The EcoRI fragments of the cDNAs (SUA5 and SUA51) were inserted into pUC118 or pUC119 and the overlapping subclones were generated using the stepwise deletion method (Heinkoff et al., 1984). DNA sequencing was performed using the Sequenase version 2.0 7-deaza-dGTP kit (United State Biochemical Corp., USA) and both strands of the cDNA were sequenced.

Sequence alignment

Sequence alignment and numbers of nucleotide substitutions per site were estimated using in algorithm method described by Gotoh (1993). Construction of phylogenetic tree was performed by the neighbor-joining method (Saitou and Nei, 1987).

Chemicals

[γ-32P]ATP and [α-32P]dCTP were purchased from Radiochemical Centre, Amersham, Bucks, UK. Restriction endonucleases and the other enzymes were obtained from Takara Shuzo Co., Ltd., Kyoto, Toyobo Co., Ltd., Japan and Nippon Gene Co., Ltd., Japan. Sequenase version 2.0 7-deaza-dGTP kit and random primer labeling kit were the products of the United States Biochem. Co., USA and Nippon Gene Co. Ltd., Japan, respectively. Artificial sea water was obtained from Jamarin laboratory, Osaka, Japan.

RESULTS AND DISCUSSION

Several conserved regions have been reported in active sites of Na+, K+-ATPase α-subunit: phosphorylation site, FITC-binding site and two FSBA-binding sites. For a probe to screen the cDNA of sea urchin Na+, K+-ATPase α-subunit, one of the FSBA-binding sites located at the C-terminal region was selected and an antisense oligonucleotide (47 mer) was chemically synthesized based on its amino acid sequence reported in mammals (Shull et al., 1986). 105 recombinant phages from a λgt10 cDNA library of the prism stage embryos were screened, as described previously (MitsunagaNakatsubo et al., 1992b).

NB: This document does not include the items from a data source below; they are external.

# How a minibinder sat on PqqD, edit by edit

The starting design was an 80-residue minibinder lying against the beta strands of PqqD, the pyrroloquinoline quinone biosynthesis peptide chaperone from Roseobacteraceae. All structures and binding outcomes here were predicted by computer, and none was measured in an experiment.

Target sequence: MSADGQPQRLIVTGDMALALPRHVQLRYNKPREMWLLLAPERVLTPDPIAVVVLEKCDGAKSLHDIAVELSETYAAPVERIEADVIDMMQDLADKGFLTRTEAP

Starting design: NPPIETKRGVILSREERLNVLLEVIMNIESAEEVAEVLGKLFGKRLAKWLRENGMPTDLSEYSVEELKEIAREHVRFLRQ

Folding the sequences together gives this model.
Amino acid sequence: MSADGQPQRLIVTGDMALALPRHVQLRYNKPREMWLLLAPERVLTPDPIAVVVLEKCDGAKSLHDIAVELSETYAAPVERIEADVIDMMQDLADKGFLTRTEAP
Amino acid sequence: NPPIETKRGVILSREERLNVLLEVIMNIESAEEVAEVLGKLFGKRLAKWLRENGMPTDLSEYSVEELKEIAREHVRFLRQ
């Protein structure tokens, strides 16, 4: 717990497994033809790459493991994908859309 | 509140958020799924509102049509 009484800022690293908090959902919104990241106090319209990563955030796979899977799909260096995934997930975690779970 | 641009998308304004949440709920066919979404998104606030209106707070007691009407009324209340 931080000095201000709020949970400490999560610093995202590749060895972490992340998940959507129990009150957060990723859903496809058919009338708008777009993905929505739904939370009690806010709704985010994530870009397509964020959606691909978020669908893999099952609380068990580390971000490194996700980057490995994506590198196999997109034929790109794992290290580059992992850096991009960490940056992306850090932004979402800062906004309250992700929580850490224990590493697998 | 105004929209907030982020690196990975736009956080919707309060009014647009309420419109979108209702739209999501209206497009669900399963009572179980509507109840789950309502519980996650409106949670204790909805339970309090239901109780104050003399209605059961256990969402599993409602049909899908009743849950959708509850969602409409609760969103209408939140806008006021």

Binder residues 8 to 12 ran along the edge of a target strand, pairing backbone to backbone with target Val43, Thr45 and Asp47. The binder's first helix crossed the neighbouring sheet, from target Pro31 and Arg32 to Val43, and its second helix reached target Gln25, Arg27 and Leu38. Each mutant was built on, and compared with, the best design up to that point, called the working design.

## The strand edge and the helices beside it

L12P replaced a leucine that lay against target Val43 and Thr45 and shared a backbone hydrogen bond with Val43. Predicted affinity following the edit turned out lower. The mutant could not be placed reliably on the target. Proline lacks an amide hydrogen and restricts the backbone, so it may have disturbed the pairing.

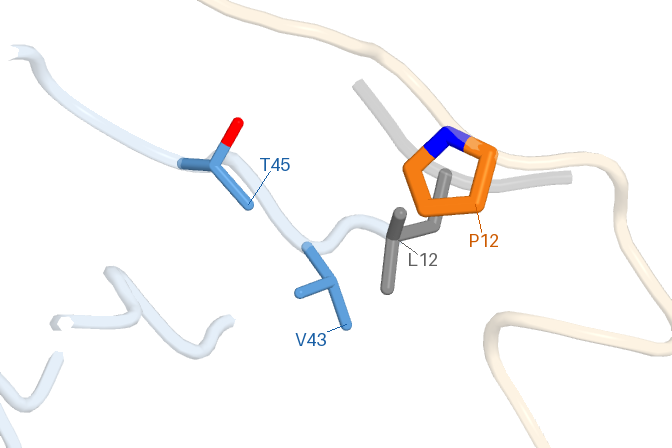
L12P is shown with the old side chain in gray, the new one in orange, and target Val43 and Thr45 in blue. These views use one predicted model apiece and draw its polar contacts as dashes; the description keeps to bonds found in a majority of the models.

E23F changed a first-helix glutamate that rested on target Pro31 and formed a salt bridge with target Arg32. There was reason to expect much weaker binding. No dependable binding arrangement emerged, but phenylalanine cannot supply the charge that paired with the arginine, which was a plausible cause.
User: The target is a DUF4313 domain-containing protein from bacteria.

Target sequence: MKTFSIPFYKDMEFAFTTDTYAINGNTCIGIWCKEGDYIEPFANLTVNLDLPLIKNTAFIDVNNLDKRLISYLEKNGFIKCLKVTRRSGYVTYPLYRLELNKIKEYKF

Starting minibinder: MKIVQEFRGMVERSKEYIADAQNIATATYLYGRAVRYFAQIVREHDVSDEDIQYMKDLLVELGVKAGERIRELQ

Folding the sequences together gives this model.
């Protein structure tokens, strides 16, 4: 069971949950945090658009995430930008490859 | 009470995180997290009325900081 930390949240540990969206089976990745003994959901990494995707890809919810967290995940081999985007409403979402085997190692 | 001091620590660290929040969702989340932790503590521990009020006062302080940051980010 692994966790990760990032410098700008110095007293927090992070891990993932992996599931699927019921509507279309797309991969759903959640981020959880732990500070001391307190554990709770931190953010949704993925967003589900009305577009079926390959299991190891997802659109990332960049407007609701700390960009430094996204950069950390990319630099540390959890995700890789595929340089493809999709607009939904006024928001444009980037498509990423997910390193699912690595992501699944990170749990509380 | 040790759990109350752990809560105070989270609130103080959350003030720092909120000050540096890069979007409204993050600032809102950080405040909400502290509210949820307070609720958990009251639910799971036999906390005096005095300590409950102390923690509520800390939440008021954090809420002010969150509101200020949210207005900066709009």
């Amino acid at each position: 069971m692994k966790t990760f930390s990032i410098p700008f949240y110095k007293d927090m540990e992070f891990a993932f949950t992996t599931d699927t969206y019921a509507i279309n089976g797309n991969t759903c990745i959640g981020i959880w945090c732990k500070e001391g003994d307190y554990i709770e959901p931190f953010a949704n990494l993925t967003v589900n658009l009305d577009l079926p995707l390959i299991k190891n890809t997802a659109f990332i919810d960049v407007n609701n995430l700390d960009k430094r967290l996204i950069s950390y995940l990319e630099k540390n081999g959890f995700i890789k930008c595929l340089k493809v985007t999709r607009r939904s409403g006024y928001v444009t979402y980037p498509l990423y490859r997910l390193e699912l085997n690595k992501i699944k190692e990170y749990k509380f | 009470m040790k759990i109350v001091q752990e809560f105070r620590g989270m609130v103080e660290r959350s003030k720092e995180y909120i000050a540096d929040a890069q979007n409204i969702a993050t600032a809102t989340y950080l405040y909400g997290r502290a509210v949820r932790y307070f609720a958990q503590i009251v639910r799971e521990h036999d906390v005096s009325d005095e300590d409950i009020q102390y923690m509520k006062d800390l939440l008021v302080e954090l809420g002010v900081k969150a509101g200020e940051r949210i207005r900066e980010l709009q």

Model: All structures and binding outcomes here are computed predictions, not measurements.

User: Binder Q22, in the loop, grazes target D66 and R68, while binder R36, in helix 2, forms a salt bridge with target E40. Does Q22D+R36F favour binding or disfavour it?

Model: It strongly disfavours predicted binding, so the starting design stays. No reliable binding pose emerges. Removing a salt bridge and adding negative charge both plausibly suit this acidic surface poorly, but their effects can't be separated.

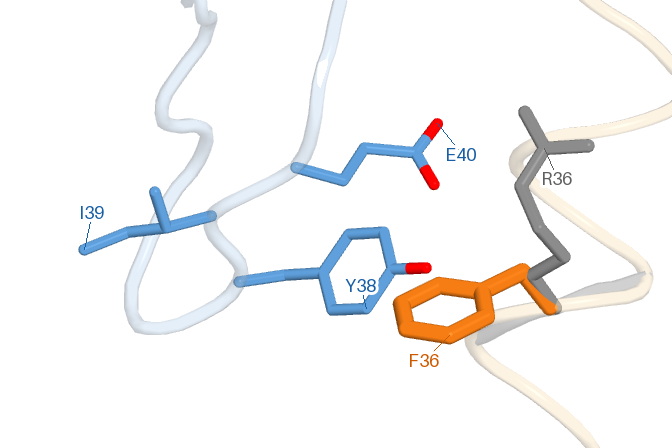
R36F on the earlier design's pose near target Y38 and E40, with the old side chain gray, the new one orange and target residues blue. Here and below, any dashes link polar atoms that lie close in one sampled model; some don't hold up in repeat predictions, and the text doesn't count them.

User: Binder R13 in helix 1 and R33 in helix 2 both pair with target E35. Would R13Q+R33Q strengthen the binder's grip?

Ten positive signals were obtained. They included the nucleotide sequences encoding amino acid sequence of the probe region, whereas none of them had the amino terminal region. Clone SUA5 was selected and its nucleotide sequence was determined (Fig. 1).

Fig. 1.

Restriction maps and sequencing strategy of cDNA clones for Na+, K+-ATPase α-subunit. The restriction map is a composite from cDNAs' sequences determined. Darkened and open areas represent the coding and noncoding regions, respectively. Arrows indicate directions of sequencing. SUA5, SUA51 and R4 are cDNA clones. B, E and H are Bg/II, EcoRI and HindIII sites, respectively. Shaded box shows 268-bp probe for the second screening.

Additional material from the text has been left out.